# Directions:
In the records that come next, find every line with "position". Return those lines.

Entries supplied section start

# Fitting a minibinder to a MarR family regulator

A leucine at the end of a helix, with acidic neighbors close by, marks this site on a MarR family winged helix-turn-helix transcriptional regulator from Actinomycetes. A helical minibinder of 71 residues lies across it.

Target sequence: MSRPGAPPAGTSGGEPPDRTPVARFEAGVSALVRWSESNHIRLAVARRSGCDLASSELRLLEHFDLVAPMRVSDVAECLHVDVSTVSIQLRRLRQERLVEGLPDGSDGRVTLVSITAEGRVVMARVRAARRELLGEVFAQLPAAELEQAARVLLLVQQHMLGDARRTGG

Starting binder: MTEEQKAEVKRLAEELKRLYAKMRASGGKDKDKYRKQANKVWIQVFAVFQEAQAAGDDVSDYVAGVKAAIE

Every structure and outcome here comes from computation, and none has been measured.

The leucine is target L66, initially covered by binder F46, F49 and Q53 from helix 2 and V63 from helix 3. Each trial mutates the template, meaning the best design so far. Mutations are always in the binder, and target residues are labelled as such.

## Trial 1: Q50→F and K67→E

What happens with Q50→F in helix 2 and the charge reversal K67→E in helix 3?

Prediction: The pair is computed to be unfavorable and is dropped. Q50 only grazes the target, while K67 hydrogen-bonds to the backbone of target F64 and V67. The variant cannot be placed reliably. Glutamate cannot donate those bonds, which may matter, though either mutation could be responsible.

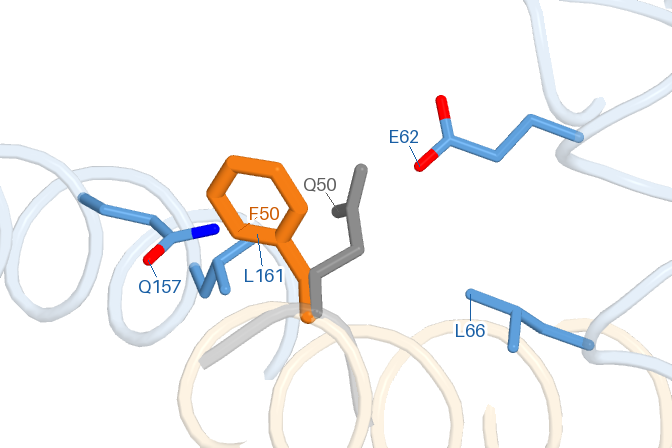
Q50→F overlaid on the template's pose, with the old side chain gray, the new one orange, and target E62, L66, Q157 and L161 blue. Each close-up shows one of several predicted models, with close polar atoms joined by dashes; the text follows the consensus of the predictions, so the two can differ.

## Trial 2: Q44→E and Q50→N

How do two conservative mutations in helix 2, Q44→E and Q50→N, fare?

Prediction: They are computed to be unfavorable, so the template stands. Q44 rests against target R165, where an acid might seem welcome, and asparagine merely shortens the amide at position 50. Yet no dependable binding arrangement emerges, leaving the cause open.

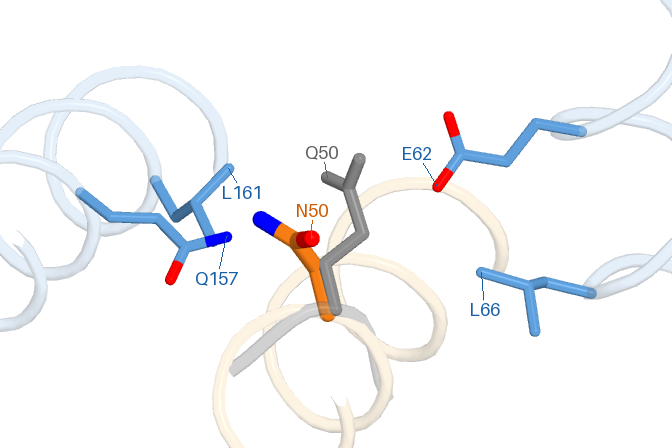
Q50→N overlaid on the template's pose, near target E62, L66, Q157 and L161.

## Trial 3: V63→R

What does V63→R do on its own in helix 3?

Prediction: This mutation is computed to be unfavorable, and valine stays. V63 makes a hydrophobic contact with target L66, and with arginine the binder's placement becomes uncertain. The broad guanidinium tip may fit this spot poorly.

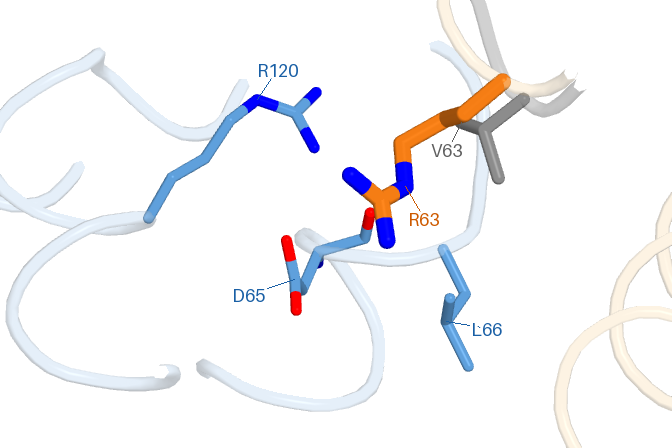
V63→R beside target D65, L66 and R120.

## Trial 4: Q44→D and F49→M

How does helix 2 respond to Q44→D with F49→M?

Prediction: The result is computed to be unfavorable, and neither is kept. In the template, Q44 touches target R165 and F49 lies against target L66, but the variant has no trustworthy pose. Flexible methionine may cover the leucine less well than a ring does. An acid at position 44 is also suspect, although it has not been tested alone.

Entries supplied section end

# Task answer:
Prediction: They are computed to be unfavorable, so the template stands. Q44 rests against target R165, where an acid might seem welcome, and asparagine merely shortens the amide at position 50. Yet no dependable binding arrangement emerges, leaving the cause open.
Prediction: The result is computed to be unfavorable, and neither is kept. In the template, Q44 touches target R165 and F49 lies against target L66, but the variant has no trustworthy pose. Flexible methionine may cover the leucine less well than a ring does. An acid at position 44 is also suspect, although it has not been tested alone.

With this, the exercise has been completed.